French beans play an important role in the Kenyan export economy and as such are the point of interest for a lot of scientists and farmers. Here as well inefficient organic pesticides result in up to 30 – 60% lower yields due to pest pressure. However, long-term trials which focused on the implementation of a holistic organic approach with best practices that fit the Kenyan context (e.g., intercropping) along with improved, locally sourced organic pesticides, managed to achieve similar or even higher yields compared to conventional farms (FiBL, SysCom, 2023).

This prominent example demonstrates the potential of a holistic management approach, that is not bound to specific practices but takes the local knowledge and environmental factors into account.

Another challenge facing organic agriculture is the nutrient availability in the soil. The tropics oftentimes are characterized by depleted soils and comparatively low soil fertility. This is further exacerbated by the fact that most crop varieties available on the market have been bred and selected for a different kind of system: high-input, conventional agriculture. This results in the lack of genetic traits that could address the pressing challenges on the ground.

Nonetheless, it could open up an abandoned possibility for organic producers to turn to traditional varieties, that have been bred in their native environments, thus, minimizing the otherwise high reliance on synthetic inputs and the high nutrient demand of the plant.

Diversity. Not only among humans but among our crops as well.

Saving the best for last, one of the main findings from the report centeers around crop diversity.

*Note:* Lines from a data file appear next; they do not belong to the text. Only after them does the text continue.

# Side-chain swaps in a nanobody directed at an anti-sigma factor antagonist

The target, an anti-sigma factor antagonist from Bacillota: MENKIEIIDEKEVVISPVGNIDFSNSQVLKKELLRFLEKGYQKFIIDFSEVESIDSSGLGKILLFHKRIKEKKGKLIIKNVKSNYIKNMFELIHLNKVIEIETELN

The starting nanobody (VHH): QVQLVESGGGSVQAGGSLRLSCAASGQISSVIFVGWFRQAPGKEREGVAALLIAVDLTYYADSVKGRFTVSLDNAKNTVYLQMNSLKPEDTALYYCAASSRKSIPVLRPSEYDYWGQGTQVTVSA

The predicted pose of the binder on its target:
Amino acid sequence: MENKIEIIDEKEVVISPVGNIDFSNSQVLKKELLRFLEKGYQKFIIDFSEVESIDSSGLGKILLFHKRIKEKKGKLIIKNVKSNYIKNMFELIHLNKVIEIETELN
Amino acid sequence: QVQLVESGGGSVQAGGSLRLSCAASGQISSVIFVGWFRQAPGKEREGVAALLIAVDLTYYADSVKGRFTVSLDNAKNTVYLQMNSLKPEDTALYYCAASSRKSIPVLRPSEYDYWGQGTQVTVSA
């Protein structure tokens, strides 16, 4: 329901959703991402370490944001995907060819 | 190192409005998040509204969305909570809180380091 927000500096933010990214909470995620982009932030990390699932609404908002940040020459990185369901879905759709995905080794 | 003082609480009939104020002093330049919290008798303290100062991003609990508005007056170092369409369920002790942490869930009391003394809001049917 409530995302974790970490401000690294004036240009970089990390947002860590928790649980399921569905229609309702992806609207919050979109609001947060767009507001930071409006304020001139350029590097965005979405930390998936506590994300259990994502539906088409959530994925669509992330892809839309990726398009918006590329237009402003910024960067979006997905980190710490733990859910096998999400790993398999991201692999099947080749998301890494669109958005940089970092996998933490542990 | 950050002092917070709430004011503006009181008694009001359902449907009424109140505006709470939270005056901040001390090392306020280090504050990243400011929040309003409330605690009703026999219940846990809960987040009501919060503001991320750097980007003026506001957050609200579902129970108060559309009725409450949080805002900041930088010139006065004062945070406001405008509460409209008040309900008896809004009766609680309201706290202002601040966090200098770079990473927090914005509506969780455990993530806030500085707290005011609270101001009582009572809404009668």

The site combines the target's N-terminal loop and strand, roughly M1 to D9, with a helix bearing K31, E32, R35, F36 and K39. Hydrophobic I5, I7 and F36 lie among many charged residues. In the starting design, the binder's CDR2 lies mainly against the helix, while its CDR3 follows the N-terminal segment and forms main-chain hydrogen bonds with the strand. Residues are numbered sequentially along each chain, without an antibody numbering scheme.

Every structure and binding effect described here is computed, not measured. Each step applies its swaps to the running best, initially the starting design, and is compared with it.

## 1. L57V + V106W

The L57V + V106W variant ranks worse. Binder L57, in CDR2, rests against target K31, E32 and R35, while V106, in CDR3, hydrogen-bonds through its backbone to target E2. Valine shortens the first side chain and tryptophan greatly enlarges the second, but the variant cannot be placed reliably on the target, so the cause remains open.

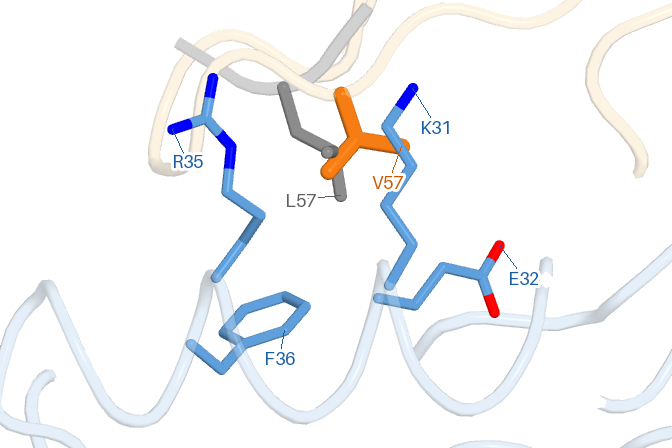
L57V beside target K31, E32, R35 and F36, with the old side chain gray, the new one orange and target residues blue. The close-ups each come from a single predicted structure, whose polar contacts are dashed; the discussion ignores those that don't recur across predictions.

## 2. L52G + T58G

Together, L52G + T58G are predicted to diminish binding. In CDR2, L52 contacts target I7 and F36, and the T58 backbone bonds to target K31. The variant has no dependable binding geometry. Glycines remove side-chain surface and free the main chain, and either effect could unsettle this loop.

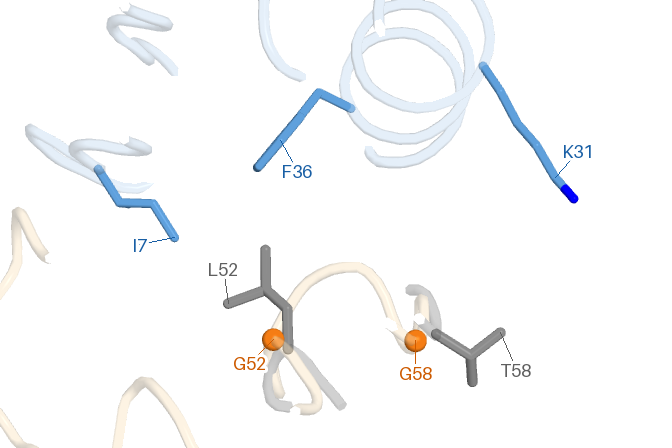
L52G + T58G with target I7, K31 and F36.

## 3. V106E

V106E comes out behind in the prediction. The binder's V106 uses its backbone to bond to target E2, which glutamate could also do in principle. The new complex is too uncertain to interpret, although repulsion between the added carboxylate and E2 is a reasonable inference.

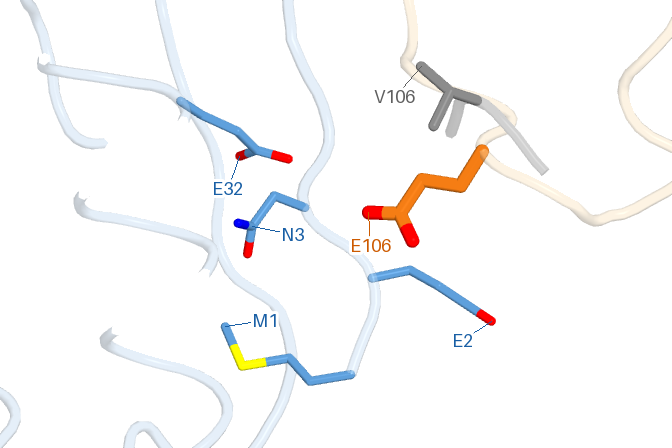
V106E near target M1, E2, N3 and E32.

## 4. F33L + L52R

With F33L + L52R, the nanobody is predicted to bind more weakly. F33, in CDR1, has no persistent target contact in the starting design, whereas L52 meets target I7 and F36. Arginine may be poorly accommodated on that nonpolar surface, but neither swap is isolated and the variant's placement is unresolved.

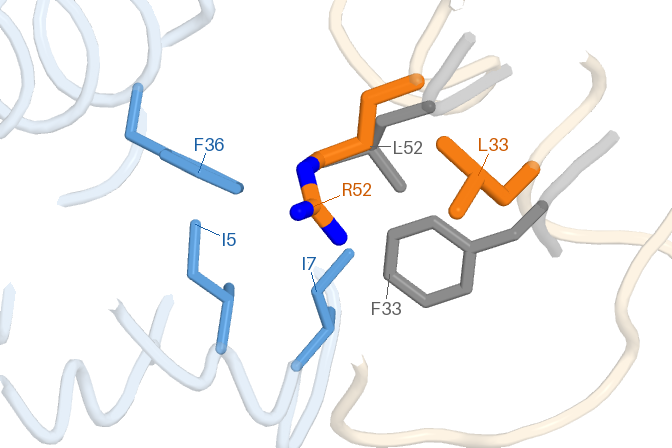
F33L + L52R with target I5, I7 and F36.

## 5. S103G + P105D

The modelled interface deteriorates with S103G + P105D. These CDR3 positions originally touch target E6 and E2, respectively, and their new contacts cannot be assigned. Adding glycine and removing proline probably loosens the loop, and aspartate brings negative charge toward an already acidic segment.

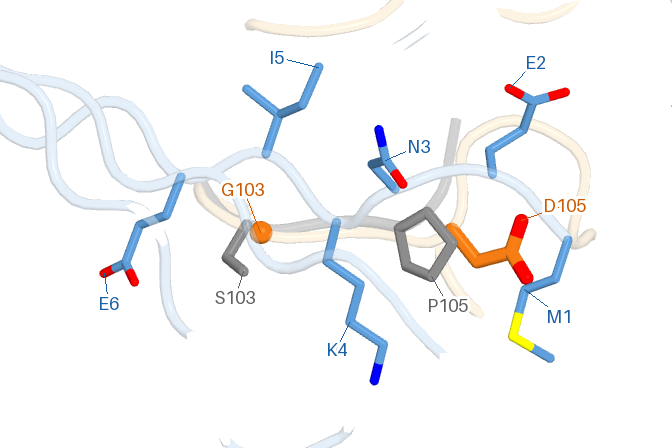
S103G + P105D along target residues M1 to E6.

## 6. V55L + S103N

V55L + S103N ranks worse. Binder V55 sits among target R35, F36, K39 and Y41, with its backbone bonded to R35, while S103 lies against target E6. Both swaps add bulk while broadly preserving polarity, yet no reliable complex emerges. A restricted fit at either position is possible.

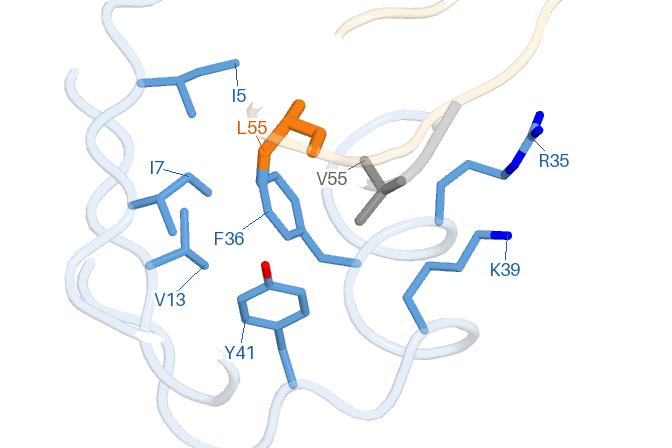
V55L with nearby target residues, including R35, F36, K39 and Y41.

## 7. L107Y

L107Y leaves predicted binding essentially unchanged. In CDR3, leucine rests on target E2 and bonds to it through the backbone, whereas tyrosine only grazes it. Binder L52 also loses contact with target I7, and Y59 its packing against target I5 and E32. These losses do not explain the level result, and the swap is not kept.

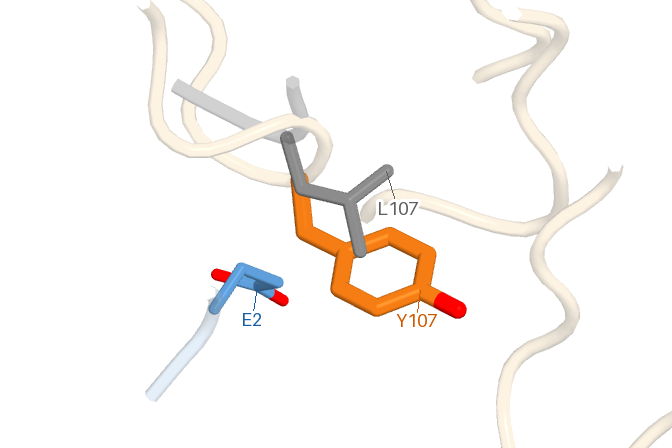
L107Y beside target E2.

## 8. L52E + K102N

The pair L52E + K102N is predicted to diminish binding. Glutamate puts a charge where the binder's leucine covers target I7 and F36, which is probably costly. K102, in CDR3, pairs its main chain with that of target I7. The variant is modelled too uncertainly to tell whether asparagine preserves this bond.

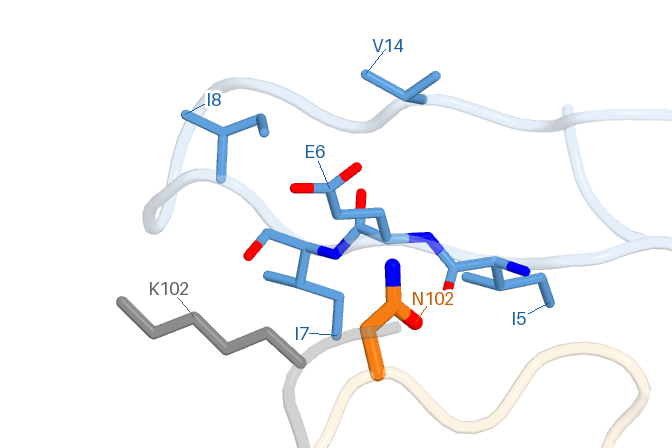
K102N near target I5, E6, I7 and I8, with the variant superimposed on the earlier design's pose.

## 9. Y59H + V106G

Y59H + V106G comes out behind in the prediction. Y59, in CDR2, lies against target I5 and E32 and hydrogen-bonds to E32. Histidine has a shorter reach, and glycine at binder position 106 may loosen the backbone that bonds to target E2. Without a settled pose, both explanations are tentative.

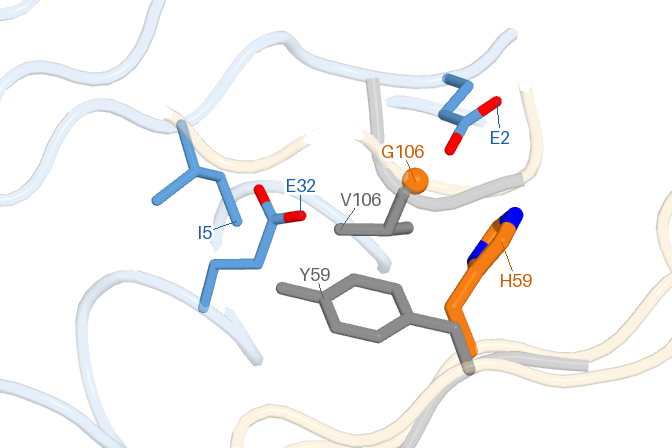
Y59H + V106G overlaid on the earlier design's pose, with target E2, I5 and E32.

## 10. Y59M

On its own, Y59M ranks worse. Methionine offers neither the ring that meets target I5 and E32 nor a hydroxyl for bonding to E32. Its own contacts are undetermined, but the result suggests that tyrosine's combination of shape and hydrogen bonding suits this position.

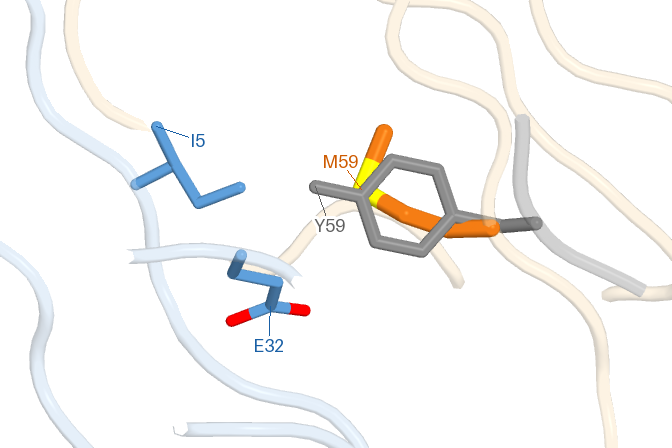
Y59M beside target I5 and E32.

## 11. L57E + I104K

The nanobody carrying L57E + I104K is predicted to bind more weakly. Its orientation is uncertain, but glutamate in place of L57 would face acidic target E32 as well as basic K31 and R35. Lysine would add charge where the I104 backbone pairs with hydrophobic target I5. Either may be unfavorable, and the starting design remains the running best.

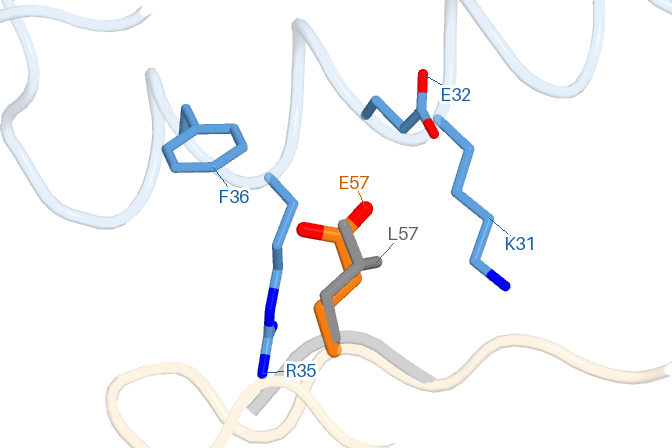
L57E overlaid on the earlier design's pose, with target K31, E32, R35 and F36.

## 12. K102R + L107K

Diversification strategies like crop rotations, intercropping, and multi-cropping, have the potential not only to bridge the gap, but also in some cases to even produce almost twice as much yield per hectare as monoculture farming (Dittmer, Rose, & Snapp, 2023).

This is the case if we consider total farm yield, instead of concentrating solely on cash crops. Fig. 1 illustrates this shift in the conceptualization of agricultural productivity by comparing a diversified agroecological system in the tropics with a monoculture one. Evidence exists to support the thesis that the integration of various crops, trees, and even livestock contributes to higher total calories produced and a higher diversity of nutrients in the system (FiBL, SysCom, 2023). Thus the overall efficiency of the farming operation is increased and adverse effects from extreme climatic events and pests can be weakened (FiBL, 2024).

Author: Bojidara Ilieva

References

1. Dittmer, K., Rose, S., & Snapp, S. (2023). Agroecology Can Promote Climate Change Adaptation Outcomes Without Compromising Yield In Smallholder Systems. Environmental Management, 333-342. doi:https://doi.org/10.1007/s00267-023-01816-x
2. FiBL. (2023). SysCom. Retrieved from Farming Systems Comparison in the Tropics: https://systems-comparison.fibl.org/index.html
3. FiBL. (2024). Cultivating change with agroecology and organic agriculture in the tropics: Bridging science and policy for sustainable production systems. FiBL Schweiz. doi:10.5281/zenodo.10521540
4. ŚREDNICKA-TOBER, D., OBIEDZIŃSKA, A., KAZIMIERCZAK, R., & REMBIAŁKOWSKA, E. (2016). Environmental Impact of Organic vs. Conventional Agriculture – A Review. Journal of Research and Applications in Agricultural Engineering.